Soccer Football - Women's International Friendly - France v USA - Stade Oceane, Le Havre, France - April 13, 2021 Julie Ertz of the U.S. in action REUTERS/Benoit Tessier
“I don't even wanna go back and be the player that I was,” Julie Ertz said Tuesday. “Because I wanna be better.” (REUTERS/Benoit Tessier) (Benoit Tessier / reuters)

There were times last fall when Julie Ertz would stare lovingly at Madden, the months-old baby boy resting in her arms, and wonder how the heck any new mom could ever return to work.

There were moments, emotional moments on the couch with little Madden and her husband, Zach, when conversations would get real and raw, and meander from parenthood to life to professional athlete desires, and the support required to balance all three.

And there were days, weeks, long stretches throughout the 18 months Ertz spent away from the U.S. women’s national team when, as she said Tuesday, all of this was “not easy.”

But all along, lingering in the back of her uber-competitive brain, was the itch.
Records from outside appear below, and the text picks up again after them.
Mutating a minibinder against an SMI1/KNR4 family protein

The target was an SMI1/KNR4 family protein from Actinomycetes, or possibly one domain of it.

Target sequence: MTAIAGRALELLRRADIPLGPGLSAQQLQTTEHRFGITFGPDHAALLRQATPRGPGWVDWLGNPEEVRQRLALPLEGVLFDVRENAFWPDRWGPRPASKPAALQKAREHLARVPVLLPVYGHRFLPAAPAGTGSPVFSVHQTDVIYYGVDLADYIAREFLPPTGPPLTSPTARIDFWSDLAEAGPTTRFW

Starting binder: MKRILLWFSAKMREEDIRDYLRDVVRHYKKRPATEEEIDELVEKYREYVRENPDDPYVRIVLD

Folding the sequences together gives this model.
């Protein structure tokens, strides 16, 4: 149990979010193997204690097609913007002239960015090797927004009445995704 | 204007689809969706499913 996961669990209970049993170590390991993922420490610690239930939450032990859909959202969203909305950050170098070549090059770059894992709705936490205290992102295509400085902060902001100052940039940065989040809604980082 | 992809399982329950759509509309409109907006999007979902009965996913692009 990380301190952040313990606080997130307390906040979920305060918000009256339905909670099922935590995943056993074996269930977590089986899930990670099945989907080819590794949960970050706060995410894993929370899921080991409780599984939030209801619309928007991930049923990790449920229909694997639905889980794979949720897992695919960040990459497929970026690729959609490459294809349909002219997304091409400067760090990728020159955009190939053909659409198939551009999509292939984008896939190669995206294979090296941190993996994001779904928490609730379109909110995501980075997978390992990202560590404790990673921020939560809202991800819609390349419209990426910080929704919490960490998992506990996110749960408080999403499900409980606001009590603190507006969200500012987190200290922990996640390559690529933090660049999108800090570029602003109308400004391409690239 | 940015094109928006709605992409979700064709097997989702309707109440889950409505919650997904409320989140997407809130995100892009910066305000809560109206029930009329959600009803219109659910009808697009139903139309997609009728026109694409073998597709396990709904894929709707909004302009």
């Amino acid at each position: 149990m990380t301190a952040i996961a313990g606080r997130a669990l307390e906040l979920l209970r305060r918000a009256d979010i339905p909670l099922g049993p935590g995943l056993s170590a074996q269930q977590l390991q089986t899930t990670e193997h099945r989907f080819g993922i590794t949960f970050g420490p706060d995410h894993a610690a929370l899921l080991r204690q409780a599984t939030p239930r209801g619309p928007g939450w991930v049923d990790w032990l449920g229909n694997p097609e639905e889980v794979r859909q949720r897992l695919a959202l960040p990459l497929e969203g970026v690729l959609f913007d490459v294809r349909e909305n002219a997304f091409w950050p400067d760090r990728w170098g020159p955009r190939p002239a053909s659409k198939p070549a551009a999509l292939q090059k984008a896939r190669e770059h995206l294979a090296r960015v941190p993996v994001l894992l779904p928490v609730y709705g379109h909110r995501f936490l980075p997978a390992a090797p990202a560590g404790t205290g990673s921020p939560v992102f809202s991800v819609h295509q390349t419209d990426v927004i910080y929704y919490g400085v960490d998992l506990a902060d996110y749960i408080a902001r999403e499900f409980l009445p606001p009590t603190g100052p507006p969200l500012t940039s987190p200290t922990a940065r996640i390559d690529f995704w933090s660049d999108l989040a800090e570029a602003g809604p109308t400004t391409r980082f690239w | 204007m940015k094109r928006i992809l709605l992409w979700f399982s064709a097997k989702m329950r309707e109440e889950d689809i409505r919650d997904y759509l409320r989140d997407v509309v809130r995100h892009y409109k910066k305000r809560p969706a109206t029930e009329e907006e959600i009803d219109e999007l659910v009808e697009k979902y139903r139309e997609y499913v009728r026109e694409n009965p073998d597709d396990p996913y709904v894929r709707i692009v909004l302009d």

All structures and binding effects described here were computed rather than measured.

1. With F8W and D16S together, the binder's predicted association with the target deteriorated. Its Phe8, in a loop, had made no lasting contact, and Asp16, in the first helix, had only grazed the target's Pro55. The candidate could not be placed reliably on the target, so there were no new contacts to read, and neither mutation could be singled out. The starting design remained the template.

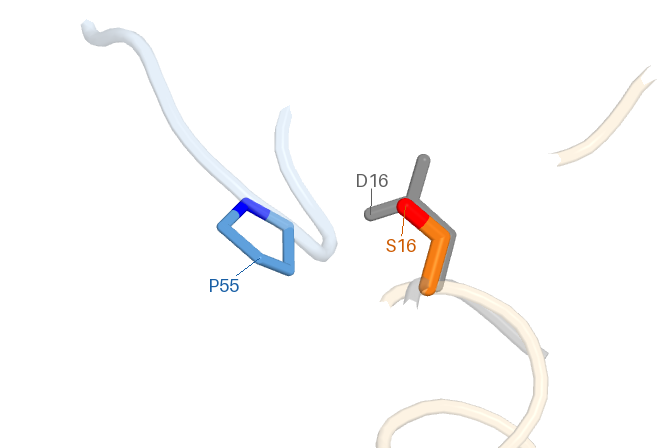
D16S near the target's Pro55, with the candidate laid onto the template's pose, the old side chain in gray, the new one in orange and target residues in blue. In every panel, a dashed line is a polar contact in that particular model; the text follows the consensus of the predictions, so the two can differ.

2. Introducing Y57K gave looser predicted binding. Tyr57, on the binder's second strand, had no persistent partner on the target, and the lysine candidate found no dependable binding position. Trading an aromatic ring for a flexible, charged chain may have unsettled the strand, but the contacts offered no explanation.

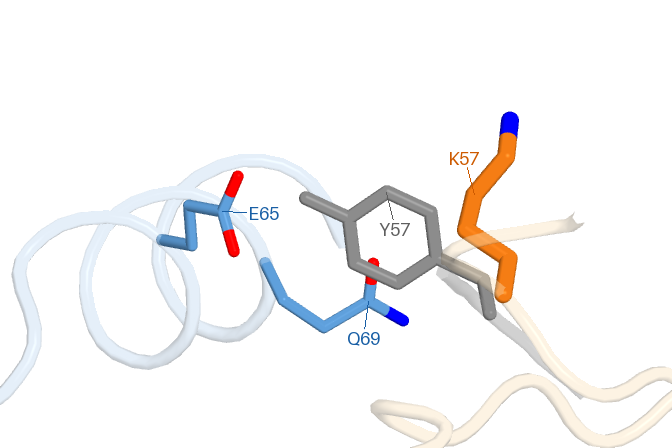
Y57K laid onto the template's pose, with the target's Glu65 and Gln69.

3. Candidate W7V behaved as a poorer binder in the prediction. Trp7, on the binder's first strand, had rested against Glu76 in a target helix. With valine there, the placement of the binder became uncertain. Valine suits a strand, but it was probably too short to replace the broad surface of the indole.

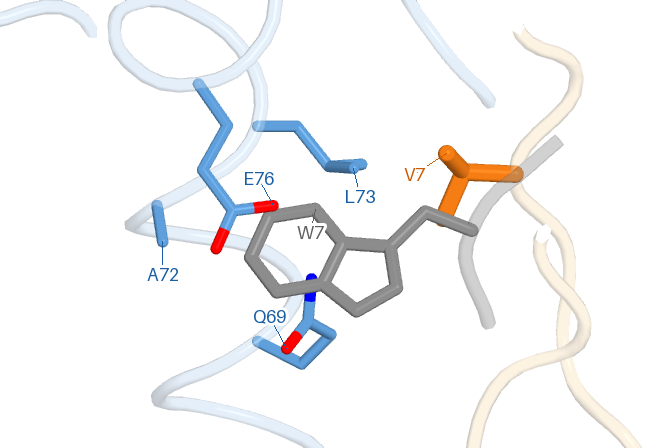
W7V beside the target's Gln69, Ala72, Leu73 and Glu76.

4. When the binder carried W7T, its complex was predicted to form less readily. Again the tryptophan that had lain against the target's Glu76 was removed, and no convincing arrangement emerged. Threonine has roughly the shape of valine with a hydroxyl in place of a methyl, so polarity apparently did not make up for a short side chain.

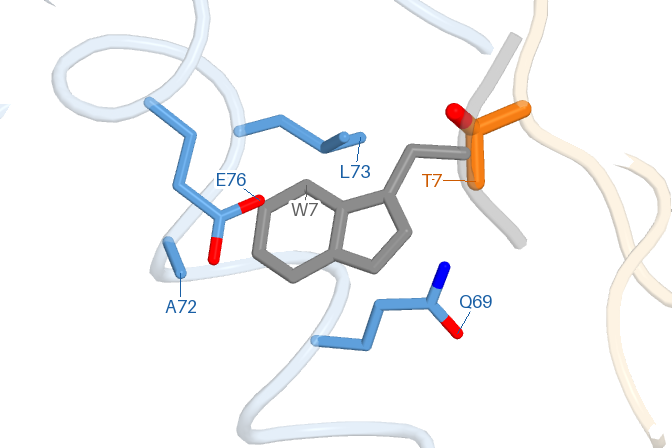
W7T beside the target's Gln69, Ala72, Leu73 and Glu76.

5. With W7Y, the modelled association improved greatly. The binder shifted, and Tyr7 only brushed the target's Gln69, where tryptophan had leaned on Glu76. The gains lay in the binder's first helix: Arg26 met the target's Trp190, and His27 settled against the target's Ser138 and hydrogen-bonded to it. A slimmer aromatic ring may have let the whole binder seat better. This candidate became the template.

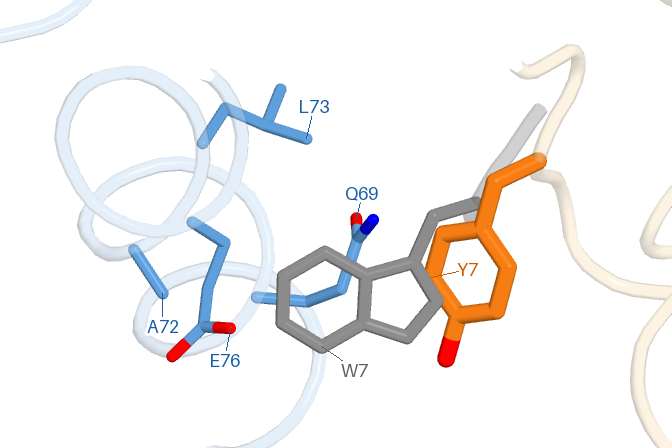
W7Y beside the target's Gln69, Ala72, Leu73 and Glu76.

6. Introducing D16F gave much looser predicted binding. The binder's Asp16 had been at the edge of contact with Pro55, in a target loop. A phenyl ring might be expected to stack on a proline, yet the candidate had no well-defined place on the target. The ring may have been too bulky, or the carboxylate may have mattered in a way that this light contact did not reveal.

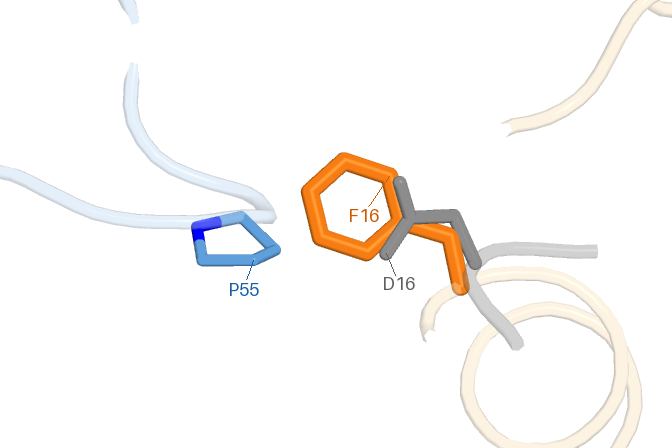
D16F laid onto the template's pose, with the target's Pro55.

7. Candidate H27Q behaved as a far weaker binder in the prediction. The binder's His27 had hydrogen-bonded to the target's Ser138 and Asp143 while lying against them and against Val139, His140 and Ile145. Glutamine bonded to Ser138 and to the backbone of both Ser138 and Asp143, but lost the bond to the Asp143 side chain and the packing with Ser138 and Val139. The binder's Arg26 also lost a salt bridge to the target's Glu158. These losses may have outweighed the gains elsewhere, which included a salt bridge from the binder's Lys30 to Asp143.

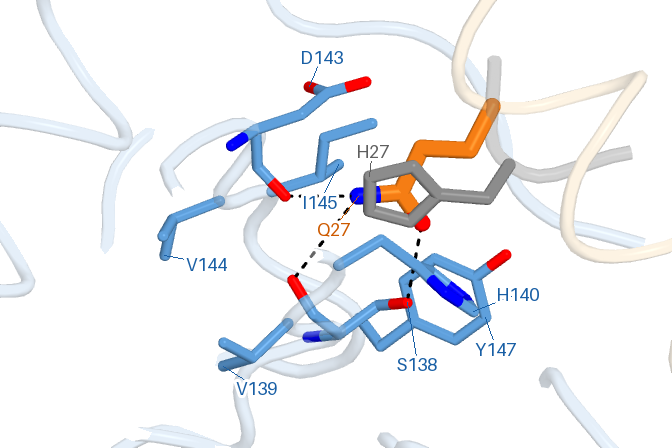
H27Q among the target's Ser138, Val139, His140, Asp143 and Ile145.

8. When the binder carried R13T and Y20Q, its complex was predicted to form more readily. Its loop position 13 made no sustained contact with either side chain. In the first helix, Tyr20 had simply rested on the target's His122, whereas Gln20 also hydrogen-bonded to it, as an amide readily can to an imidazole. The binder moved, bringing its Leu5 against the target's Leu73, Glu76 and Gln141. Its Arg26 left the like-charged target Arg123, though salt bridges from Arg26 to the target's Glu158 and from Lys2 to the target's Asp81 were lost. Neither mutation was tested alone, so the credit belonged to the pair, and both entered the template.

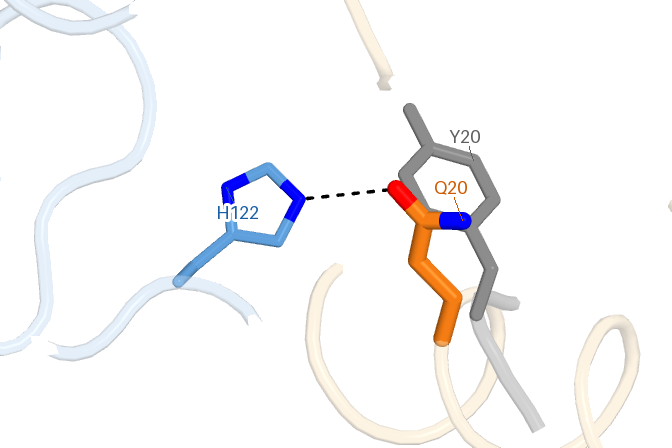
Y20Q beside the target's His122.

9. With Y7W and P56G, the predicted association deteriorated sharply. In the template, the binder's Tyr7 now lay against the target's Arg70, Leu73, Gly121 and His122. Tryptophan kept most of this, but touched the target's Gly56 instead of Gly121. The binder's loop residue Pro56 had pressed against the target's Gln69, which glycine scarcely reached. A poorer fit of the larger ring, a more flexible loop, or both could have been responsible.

She’d feel it while watching Zach’s NFL games. She’d recall the joy that soccer has given her. “The love for the game,” Ertz said, “is hard to step away from.”

So, throughout the Arizona winter, she pushed through lifting sessions and soccer drills. She sought advice from fellow player-moms — and trained with one, Kealia Watt. She plotted a return to the National Women’s Soccer League, which has unlocked her 2023 World Cup ambitions. She returned to the USWNT this week for the first time since the 2021 Olympics, and since giving birth last August. She said Tuesday that she feels “good,” “great” and “really good.”

But now comes the hard part — or, rather, the latest of many hard parts.

Ertz is here, in the USWNT’s last camp before the World Cup roster is named, because of what she once was.

Now, though, in 2023, as a 30-year-old mother, she is a different person.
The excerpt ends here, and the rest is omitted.